[Items from a dataset]

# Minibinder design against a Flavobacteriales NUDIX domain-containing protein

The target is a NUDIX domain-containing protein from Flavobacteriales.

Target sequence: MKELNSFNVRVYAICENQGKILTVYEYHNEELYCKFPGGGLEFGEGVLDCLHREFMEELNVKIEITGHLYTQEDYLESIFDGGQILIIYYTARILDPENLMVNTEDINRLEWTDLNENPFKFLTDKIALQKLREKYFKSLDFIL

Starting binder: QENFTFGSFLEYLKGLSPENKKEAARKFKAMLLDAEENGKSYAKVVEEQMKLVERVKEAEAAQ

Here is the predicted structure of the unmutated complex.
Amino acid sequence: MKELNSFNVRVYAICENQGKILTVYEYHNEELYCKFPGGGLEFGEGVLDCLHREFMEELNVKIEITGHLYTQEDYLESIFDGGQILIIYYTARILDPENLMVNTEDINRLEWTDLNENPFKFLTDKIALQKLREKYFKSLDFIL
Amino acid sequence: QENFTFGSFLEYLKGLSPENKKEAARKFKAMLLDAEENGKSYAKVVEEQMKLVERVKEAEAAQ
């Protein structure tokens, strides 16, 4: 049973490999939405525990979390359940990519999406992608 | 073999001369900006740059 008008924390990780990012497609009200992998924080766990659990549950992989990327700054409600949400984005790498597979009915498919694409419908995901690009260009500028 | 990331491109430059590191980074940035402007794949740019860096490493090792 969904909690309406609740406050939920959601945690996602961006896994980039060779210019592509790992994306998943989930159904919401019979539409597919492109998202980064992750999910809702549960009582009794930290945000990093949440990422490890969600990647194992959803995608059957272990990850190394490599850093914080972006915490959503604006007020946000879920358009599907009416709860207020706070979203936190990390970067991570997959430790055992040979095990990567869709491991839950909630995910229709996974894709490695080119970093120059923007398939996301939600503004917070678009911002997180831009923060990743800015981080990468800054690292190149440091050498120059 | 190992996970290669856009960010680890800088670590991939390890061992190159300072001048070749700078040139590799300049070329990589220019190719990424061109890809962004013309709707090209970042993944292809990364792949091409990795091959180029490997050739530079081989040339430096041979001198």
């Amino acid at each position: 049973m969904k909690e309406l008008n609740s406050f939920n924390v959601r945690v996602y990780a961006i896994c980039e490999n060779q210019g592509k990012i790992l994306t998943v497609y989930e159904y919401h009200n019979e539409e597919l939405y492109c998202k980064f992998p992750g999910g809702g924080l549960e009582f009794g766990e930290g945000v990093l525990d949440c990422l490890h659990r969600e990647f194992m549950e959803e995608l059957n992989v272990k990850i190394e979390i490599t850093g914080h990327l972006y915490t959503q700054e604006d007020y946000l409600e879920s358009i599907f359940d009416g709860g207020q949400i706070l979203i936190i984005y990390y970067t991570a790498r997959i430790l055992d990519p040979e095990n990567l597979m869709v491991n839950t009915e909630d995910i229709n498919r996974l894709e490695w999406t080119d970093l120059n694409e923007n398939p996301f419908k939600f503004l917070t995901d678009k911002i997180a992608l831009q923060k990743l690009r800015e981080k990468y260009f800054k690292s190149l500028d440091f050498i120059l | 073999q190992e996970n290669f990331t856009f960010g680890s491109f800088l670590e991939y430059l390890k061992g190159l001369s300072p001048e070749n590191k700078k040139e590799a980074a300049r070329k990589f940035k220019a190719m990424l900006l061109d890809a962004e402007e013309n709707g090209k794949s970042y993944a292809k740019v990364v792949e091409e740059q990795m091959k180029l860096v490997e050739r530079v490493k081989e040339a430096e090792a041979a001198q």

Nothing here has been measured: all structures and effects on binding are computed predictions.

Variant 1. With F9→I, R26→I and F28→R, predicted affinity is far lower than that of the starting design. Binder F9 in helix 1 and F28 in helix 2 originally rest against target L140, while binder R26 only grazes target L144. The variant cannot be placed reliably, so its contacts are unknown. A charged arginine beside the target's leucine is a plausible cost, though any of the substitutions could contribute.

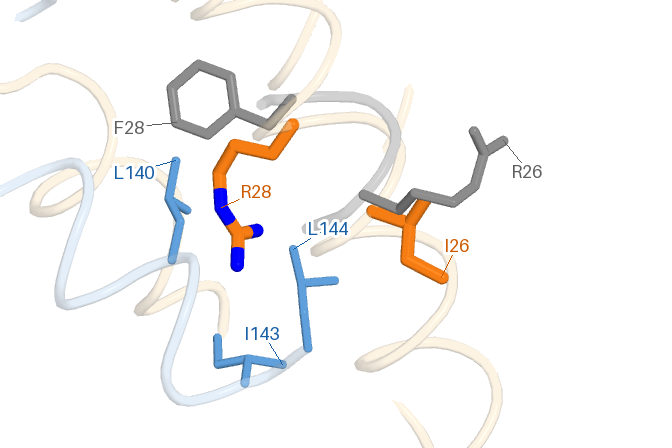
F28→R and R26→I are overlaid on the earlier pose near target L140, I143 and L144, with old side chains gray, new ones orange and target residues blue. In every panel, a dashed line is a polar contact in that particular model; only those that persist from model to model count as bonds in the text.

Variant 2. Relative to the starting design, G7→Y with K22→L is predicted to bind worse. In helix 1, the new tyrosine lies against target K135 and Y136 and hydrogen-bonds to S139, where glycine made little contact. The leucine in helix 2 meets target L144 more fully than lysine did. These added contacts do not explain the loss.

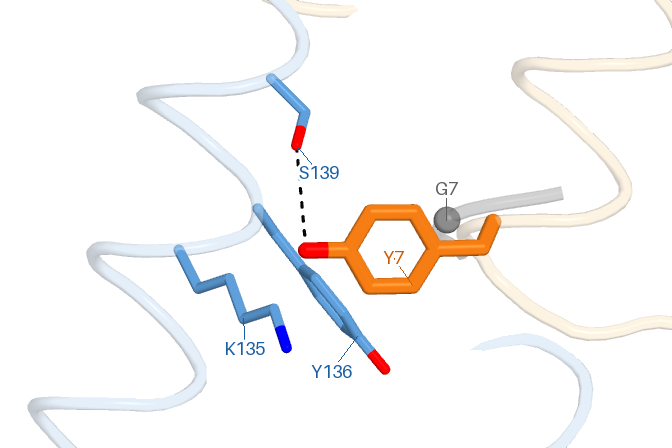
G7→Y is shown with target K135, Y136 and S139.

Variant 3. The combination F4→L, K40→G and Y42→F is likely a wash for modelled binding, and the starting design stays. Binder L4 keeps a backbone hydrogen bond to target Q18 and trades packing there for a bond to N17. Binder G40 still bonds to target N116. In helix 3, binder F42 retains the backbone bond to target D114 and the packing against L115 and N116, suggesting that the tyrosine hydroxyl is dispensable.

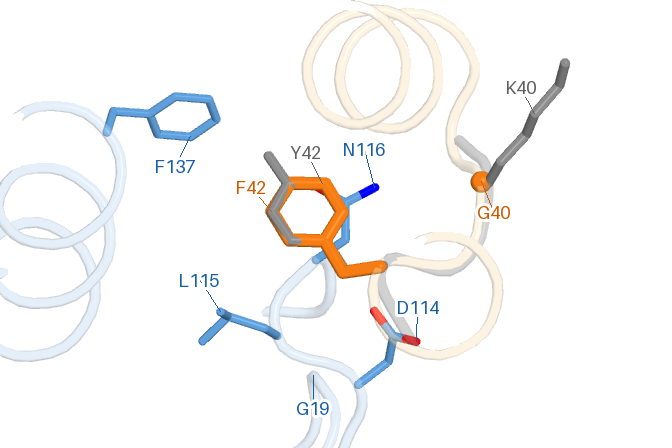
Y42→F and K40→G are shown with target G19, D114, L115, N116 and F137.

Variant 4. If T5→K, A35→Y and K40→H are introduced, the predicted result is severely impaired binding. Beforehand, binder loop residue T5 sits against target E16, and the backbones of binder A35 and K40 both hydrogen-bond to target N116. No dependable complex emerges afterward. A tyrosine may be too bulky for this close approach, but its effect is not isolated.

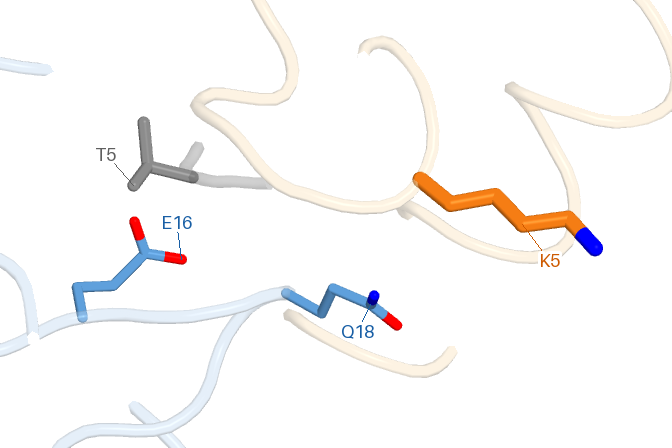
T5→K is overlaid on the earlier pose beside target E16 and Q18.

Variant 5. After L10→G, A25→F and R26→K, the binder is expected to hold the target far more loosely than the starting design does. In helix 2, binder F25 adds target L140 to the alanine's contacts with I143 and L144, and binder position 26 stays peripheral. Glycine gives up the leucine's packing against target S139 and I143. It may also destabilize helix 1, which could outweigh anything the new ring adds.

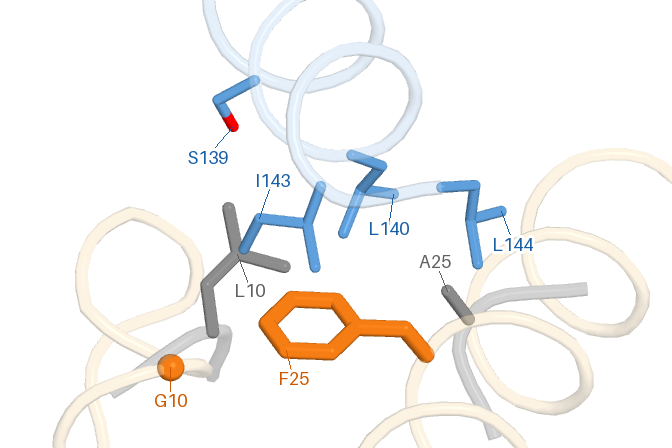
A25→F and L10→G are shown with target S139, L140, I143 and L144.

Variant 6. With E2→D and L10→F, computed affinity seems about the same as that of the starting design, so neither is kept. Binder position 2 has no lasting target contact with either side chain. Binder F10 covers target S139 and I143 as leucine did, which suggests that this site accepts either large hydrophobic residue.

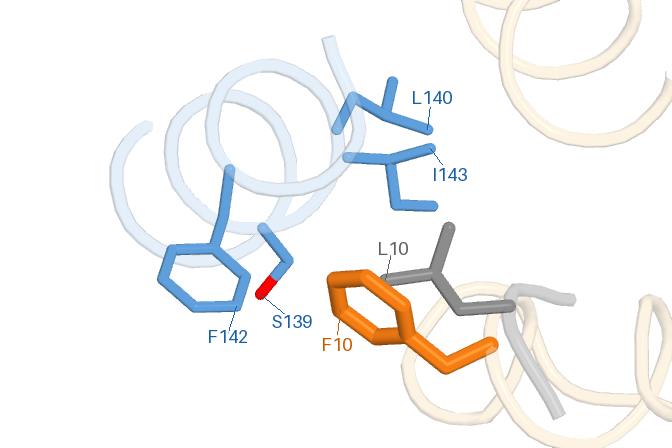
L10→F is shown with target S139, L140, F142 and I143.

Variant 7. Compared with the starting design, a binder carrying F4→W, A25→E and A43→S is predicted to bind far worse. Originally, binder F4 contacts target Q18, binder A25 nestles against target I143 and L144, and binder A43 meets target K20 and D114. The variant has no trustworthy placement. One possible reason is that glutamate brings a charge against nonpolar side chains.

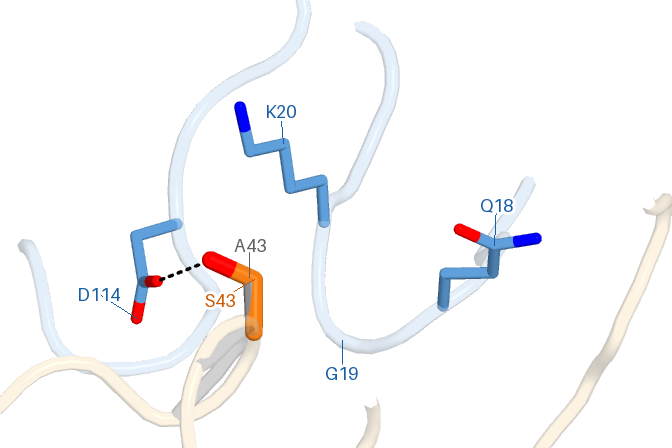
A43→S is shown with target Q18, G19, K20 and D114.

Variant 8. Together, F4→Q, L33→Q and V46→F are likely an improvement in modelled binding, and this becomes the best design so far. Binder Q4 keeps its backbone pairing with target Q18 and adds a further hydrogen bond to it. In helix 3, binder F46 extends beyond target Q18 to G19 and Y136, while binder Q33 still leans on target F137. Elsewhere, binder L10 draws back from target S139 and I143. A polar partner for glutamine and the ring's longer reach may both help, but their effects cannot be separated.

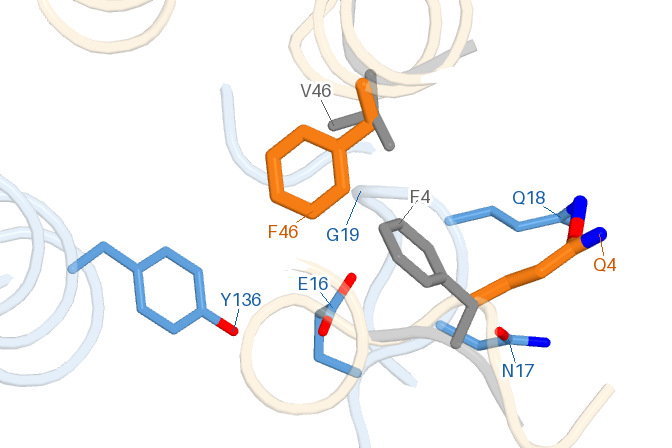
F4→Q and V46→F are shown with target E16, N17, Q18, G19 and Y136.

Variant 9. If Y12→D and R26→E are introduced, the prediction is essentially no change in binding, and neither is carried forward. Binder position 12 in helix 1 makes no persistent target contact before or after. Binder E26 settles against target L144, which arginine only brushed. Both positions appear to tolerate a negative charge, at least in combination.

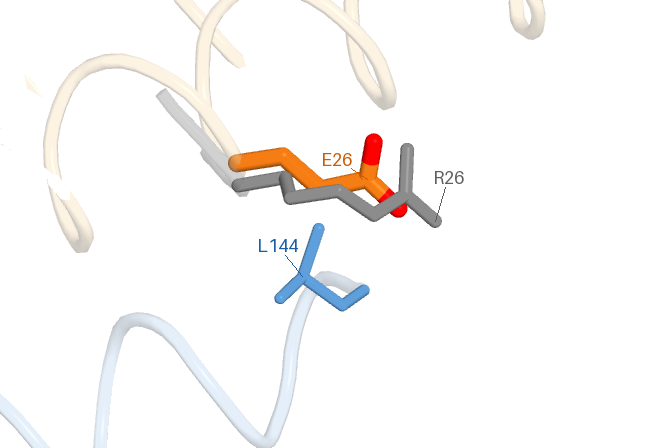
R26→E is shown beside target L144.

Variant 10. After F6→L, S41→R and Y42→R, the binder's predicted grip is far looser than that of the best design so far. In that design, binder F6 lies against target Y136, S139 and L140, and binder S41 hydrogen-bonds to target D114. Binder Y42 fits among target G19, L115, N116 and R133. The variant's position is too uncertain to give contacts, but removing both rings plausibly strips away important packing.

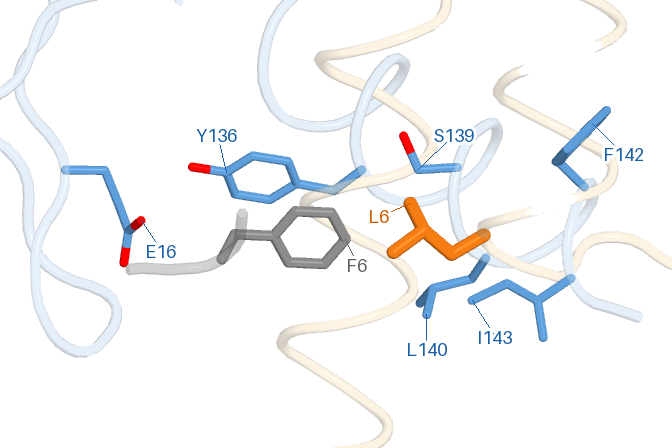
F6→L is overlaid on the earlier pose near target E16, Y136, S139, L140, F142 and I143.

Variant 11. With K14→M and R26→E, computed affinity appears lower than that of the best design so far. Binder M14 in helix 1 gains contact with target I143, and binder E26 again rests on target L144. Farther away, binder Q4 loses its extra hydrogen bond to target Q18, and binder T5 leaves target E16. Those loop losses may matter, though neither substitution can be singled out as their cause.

■ **TASK DETAILS**
Print exactly the lines above that run from the one with "F4→Q and V46→F" to the one with "R26→E is shown beside target L144.", both included. No pictures.

■ **EXERCISE ANSWER**
F4→Q and V46→F are shown with target E16, N17, Q18, G19 and Y136.

Variant 9. If Y12→D and R26→E are introduced, the prediction is essentially no change in binding, and neither is carried forward. Binder position 12 in helix 1 makes no persistent target contact before or after. Binder E26 settles against target L144, which arginine only brushed. Both positions appear to tolerate a negative charge, at least in combination.

R26→E is shown beside target L144.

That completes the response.